I suggested a cheese sandwich and Donny eagerly accepted. He quickly added that bread kind of stuck in his craw and he’d need three or four beers to wash the crumbs down. My hopes for our conversation sank to a subterranean level unavailable to geologists. But since the brioche had completed its first rising, I removed it from the refrigerator along with a six-pack of Dos Equis. I punched down the cold, silky mass of dough, set it aside for its second rising, and proceeded to make Donny a sandwich of thickly sliced homemade bread, pesto, fresh tomato, and chčvre. He asked for his second beer when I placed the sandwich in front of him. I handed him the cold bottle with the hope that it might loosen his tongue to share information I hadn’t heard yet. I dreaded to think, though, what my husband would say about my plying an investigator with brewskis in the middle of the day.

“Say, this is pretty good!” Donny mumbled, mouth full. He took another enormous bite and munched thoughtfully. “Whaddaya call this white cheesy scum”

“Chčvre.” His horsey teeth pulled into a wide grin. “Nah, Goldy, that’s a truck.”

I forced a smile. “What do you want to talk about, Donny?”

“Okay,” he said seriously, wiping his mouth and then using his napkin to blow his nose. “Few things.” He swigged the beer. “Suz Craig. You found her.”
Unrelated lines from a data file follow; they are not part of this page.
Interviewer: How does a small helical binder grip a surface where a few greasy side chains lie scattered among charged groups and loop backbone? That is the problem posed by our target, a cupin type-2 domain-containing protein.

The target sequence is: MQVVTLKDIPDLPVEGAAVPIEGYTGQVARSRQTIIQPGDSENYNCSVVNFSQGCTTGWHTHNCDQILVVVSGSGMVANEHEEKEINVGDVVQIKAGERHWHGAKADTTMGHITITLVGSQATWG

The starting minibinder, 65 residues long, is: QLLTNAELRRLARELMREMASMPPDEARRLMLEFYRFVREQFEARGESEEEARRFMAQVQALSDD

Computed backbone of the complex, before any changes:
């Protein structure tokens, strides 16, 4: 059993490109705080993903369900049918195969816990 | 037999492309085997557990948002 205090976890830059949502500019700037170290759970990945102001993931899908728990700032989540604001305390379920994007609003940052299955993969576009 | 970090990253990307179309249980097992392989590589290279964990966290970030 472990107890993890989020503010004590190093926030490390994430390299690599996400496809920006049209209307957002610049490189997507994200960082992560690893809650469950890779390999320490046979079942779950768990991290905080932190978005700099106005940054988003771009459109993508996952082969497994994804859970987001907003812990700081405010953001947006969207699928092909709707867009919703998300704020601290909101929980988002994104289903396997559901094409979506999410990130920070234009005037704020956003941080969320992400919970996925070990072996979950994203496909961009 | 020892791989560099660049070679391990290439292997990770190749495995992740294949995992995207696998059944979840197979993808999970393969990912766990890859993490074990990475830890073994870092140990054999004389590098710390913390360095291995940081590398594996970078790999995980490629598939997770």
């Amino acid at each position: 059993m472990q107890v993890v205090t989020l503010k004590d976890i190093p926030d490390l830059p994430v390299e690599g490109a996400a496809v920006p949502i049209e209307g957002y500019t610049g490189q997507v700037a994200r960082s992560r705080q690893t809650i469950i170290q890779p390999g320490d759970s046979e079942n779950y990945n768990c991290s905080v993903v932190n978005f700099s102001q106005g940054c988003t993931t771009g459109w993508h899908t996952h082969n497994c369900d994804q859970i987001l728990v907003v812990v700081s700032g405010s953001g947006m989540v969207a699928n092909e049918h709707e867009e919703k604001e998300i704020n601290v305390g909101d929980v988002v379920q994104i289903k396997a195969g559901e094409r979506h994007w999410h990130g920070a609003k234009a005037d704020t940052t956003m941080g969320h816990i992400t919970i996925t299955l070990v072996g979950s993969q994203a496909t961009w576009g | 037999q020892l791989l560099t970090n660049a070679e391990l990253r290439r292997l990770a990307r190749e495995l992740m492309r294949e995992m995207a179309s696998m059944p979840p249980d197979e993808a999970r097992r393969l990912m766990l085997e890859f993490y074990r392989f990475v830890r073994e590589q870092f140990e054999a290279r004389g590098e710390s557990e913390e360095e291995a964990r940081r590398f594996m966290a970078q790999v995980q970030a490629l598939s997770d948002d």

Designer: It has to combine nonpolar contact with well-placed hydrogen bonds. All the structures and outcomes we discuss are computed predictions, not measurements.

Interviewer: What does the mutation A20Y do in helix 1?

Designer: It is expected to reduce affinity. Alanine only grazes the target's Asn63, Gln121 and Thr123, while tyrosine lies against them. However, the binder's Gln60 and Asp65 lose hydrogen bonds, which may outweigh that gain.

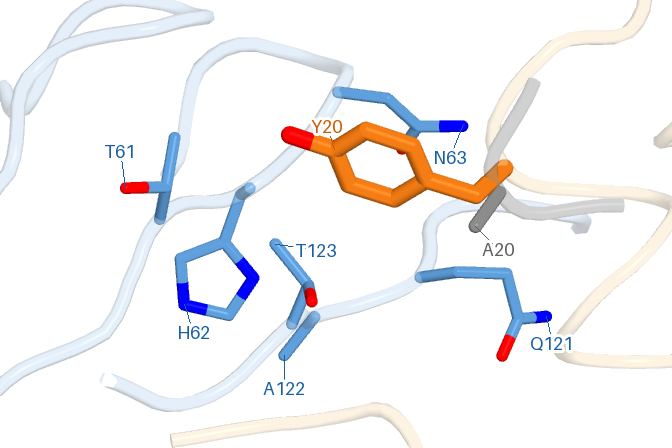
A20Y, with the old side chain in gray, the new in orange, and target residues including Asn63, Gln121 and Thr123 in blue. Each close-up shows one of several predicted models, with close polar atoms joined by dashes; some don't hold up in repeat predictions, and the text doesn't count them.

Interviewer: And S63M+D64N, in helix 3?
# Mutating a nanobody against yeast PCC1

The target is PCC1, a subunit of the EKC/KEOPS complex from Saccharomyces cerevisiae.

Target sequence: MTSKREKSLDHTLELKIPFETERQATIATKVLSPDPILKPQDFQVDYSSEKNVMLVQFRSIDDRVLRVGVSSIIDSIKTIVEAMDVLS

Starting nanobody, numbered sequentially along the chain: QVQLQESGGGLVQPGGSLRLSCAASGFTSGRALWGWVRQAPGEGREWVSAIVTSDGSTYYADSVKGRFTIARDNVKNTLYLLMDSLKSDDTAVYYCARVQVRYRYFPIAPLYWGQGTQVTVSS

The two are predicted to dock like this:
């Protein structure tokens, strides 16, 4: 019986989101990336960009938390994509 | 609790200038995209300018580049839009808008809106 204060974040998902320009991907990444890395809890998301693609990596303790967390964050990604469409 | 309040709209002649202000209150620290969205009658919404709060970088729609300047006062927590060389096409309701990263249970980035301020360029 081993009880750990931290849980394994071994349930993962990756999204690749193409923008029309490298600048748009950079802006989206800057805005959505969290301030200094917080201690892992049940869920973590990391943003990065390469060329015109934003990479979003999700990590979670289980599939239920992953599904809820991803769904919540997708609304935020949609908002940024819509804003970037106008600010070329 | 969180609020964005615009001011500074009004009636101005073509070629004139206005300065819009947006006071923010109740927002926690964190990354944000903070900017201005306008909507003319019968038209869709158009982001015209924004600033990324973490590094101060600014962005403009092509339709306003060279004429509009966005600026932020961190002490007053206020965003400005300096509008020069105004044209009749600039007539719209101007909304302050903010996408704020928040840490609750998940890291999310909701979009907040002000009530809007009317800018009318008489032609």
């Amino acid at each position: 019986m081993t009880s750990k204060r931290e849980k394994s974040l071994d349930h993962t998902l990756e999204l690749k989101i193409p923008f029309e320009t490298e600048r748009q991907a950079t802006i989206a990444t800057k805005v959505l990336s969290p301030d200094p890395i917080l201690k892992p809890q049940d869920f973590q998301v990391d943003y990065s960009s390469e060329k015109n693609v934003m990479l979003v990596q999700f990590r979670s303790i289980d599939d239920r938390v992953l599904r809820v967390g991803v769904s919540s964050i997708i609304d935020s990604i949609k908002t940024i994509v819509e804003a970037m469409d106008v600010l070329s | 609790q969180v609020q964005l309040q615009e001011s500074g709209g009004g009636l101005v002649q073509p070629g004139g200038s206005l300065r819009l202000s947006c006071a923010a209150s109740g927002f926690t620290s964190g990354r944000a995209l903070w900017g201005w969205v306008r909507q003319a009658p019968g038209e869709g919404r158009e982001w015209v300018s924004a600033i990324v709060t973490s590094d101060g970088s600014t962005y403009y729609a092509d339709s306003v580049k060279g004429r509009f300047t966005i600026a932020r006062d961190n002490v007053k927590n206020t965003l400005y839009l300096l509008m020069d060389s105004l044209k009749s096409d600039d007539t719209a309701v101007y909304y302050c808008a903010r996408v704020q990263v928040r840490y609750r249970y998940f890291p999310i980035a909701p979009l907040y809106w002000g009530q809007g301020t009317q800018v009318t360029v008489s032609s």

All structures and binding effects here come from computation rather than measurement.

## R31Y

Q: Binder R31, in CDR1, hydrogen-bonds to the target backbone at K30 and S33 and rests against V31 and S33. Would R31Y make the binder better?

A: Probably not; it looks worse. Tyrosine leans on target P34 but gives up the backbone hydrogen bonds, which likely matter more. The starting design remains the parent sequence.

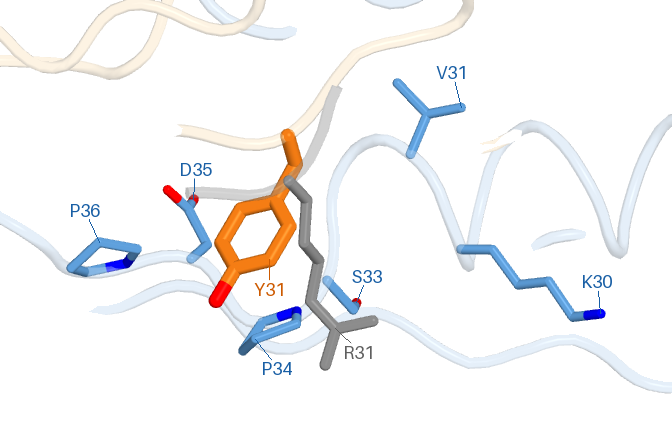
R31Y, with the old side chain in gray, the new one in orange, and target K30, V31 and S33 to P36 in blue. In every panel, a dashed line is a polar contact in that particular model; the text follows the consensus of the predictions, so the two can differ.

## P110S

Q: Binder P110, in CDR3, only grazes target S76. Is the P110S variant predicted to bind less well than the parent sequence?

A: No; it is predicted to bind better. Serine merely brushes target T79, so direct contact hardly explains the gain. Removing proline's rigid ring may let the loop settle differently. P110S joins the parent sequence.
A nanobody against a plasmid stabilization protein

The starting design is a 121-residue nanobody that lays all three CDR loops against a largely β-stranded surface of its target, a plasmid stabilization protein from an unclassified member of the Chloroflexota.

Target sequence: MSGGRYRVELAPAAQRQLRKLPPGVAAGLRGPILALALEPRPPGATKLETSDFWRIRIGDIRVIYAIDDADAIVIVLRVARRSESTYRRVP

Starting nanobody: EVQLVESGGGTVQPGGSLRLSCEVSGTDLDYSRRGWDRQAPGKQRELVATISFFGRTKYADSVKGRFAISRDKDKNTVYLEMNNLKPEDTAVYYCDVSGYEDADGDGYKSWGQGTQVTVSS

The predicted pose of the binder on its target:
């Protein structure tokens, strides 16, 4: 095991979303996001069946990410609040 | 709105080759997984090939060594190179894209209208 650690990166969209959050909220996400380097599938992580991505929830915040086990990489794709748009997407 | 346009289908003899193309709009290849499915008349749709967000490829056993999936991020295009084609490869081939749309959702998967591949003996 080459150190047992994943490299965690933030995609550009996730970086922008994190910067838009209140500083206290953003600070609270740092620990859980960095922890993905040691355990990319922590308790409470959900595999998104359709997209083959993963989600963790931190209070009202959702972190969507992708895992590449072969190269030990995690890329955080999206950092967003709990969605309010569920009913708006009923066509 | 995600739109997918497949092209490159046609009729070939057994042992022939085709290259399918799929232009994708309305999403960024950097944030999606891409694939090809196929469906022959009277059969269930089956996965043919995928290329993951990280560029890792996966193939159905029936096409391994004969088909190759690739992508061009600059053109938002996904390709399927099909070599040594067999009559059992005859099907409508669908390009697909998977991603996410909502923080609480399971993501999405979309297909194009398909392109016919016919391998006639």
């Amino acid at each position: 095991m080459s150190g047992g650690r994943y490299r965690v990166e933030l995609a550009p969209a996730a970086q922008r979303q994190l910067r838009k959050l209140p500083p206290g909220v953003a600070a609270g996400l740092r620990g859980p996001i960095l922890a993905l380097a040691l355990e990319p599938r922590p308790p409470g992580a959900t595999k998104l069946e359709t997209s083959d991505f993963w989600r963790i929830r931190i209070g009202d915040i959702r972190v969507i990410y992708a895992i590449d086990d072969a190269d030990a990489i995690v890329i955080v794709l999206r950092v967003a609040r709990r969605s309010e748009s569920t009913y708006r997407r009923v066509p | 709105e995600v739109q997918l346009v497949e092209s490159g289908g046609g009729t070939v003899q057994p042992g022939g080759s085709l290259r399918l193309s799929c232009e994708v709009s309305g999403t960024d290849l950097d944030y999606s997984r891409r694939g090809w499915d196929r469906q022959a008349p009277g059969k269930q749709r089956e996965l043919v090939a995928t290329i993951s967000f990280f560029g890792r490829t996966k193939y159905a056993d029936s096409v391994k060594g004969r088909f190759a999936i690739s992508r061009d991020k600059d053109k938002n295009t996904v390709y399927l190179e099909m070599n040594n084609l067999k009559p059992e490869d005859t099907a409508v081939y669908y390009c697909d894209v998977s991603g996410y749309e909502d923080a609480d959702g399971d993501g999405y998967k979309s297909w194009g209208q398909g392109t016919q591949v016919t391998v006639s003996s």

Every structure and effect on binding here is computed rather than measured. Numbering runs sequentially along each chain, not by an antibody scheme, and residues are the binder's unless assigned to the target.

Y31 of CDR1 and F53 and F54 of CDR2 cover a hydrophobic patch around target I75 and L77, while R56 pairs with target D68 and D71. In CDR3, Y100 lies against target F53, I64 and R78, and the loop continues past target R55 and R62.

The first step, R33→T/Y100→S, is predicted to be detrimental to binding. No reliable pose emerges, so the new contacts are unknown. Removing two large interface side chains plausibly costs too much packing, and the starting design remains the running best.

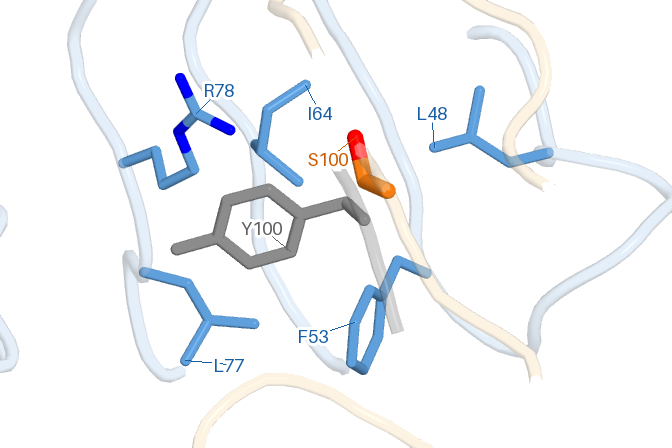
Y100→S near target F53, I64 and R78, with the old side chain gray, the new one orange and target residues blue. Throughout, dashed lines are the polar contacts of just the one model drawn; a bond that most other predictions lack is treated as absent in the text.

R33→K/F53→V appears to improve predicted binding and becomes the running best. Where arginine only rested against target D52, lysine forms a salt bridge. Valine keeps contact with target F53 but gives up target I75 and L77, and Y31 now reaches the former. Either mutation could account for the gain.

“Yep.” I decided I’d better cook. Otherwise the temptation to lose my temper might be too great. “I sure did find her.” I took out a cutting board and a zester and ran the tool down the side of a lemon. Zest strands curled outward, sending a fine, pungent mist of lemon oil onto the board. “I saw her in a ditch as I was driving down the road just before seven last Saturday.”

“And she was your ex-husband’s girlfriend.” “She was, indeed.” I minced the zest, then retrieved a coffee grinder that I used exclusively for pulverizing fruit zest and nuts. “Haven’t you read my statement?”

He gestured with the now-empty beer bottle and unsuccessfully repressed a belch. “I took a look at it. Now, what we need to establish here is John Richard Korman’s prior patterns. You know, his similar activity. How he used to beat you up. How he almost killed you. That’s the way I’ll build my case.” He eyed the Dos Equis carton longingly, but I ignored him. “Goldy,” he continued, gushing with sincerity, “I’ve seen lots of criminals like this before. Once they do it, they get a taste for it. They keep doing it. Until they kill somebody.”